Recording our biodiverse inheritance
An unprecedented acceleration in science and technology innovation is now helping researchers to map, sequence and replicate biology on Earth in new ways. This uncharted period of analysis may change society’s perception of nature from a commodity to be exploited to a unique endowment that contains wholly new levels of value for society in the future.
The Earth Bio-Genome Project, a moonshot for biology, aims to sequence all plants, animals and single-celled organisms (the eukaryotic species) on Earth within 10 years, to help unlock the vast potential of our biodiversity inheritance. The project relies on innovative, multi-stakeholder collaborations drawing on the science, research and ethics community, governments and the private-sector. The EBP has the potential to help redraw several components of the Convention on Biodiversity by the COP in 2020, when new targets need to be agreed.

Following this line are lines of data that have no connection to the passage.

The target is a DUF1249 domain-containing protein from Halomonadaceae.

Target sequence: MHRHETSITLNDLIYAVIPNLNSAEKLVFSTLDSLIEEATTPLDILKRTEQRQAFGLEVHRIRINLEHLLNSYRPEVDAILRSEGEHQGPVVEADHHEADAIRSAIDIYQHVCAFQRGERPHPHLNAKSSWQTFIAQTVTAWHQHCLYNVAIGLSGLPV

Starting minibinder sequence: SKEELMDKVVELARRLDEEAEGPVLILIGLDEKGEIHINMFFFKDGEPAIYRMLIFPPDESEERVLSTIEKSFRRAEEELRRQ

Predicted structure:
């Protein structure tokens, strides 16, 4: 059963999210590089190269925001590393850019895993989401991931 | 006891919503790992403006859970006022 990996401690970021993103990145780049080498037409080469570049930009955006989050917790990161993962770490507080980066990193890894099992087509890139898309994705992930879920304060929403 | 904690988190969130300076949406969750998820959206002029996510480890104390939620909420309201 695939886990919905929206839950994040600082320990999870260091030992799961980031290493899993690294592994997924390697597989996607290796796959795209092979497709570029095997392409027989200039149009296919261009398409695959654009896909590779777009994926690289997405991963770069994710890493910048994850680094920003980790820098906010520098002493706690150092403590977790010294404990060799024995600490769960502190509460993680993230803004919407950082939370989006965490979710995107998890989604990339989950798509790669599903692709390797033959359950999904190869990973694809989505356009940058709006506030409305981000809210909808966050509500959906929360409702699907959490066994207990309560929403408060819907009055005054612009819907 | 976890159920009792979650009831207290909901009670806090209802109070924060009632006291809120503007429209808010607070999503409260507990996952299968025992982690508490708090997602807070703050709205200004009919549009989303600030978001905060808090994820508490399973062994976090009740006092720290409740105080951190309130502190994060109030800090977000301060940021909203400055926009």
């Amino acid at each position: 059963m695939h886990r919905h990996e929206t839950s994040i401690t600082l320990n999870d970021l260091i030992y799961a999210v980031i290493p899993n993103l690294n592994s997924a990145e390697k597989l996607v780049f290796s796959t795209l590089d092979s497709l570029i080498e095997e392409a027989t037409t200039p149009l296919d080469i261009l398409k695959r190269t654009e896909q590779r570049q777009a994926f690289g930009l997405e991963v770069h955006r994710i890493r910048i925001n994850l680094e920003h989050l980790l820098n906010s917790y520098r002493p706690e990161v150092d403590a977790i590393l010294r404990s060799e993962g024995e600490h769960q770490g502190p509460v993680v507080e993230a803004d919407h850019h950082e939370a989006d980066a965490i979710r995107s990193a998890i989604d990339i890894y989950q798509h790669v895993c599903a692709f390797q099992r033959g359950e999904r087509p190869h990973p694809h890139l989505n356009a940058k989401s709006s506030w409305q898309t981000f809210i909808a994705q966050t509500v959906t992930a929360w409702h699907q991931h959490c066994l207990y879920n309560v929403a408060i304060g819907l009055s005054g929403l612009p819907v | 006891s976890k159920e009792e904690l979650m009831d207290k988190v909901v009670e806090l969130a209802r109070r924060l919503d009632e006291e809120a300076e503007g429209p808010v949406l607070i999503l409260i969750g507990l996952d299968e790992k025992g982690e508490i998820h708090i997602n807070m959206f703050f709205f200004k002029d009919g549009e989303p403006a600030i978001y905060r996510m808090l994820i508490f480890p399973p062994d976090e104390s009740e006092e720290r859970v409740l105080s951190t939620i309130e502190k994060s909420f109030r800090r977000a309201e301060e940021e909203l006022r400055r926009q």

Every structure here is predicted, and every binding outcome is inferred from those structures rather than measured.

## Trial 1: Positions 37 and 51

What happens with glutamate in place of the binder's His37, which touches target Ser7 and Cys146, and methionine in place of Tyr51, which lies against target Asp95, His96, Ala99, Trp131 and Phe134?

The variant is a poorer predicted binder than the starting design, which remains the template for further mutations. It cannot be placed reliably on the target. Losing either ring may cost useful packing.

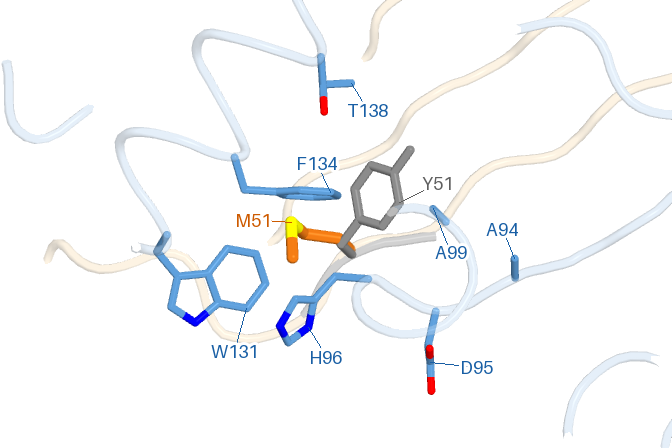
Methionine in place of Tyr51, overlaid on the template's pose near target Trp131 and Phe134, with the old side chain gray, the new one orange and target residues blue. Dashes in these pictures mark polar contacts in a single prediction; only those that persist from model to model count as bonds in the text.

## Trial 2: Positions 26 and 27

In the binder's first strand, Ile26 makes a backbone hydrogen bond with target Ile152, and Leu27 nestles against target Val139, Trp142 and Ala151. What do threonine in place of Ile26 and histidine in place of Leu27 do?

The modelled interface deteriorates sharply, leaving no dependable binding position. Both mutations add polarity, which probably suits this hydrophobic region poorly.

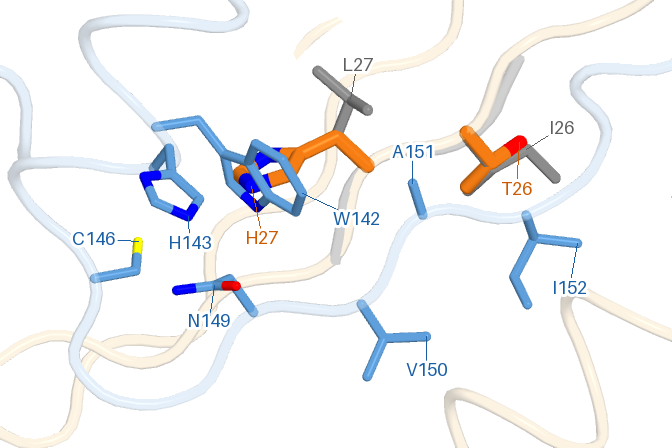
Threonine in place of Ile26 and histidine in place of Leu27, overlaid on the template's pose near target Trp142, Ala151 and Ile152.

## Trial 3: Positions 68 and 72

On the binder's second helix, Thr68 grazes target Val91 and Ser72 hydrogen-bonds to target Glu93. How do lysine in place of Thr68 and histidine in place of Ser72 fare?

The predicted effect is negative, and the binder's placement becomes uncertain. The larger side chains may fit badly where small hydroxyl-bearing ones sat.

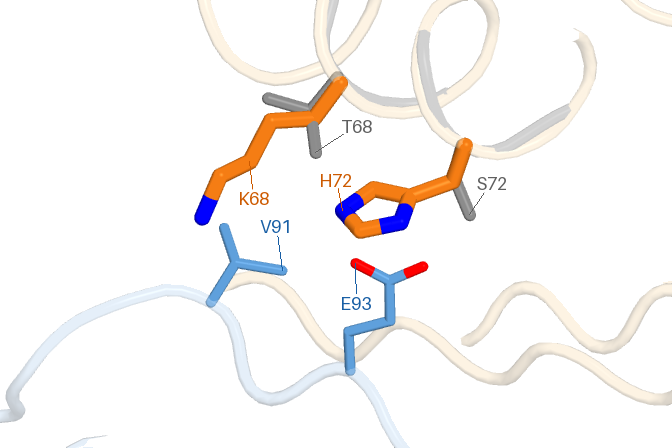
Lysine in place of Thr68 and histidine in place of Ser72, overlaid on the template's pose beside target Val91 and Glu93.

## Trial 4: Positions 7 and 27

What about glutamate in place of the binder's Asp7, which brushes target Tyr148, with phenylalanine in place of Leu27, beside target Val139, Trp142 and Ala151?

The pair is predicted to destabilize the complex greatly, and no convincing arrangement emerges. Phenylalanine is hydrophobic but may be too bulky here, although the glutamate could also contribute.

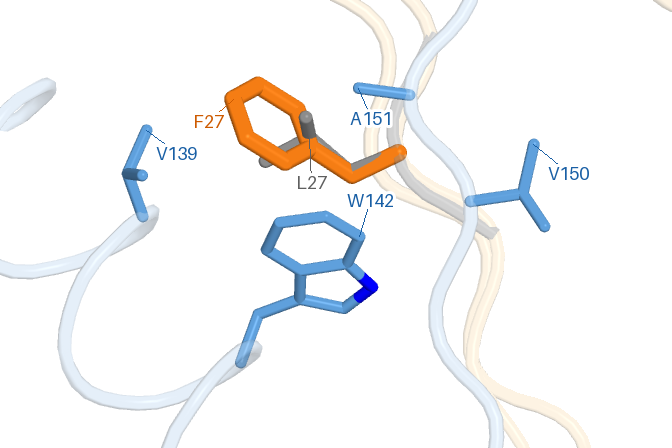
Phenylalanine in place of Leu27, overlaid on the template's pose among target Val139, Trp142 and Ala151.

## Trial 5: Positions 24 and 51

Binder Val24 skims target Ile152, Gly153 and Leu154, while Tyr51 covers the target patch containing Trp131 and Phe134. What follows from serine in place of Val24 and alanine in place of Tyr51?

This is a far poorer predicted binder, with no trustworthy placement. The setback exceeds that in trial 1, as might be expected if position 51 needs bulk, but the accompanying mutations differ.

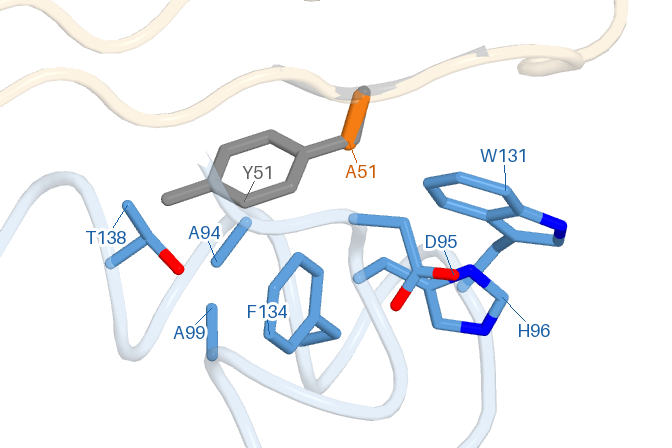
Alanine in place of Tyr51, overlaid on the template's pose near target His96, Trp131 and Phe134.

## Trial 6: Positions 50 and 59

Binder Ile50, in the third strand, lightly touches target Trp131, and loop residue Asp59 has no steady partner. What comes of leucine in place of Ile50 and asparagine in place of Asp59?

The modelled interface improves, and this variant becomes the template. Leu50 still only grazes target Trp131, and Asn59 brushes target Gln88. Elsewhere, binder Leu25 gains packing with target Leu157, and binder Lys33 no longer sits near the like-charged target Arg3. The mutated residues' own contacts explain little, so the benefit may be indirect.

The Earth Bank of Code is an undertaking aimed at mapping the DNA of the Amazon Basin (creating an “Amazon Bank of Codes”). The Amazon Bank of Codes will be an open, global digital platform, which registers and maps the genetic sequences of Amazon biodiversity. It will also register biological and biomimetic intellectual property assets on the blockchain, providing a regulatory platform to help implement the fair sharing of benefits as intended by the 2017 Nagoya Protocol, which governs access to genetic resources.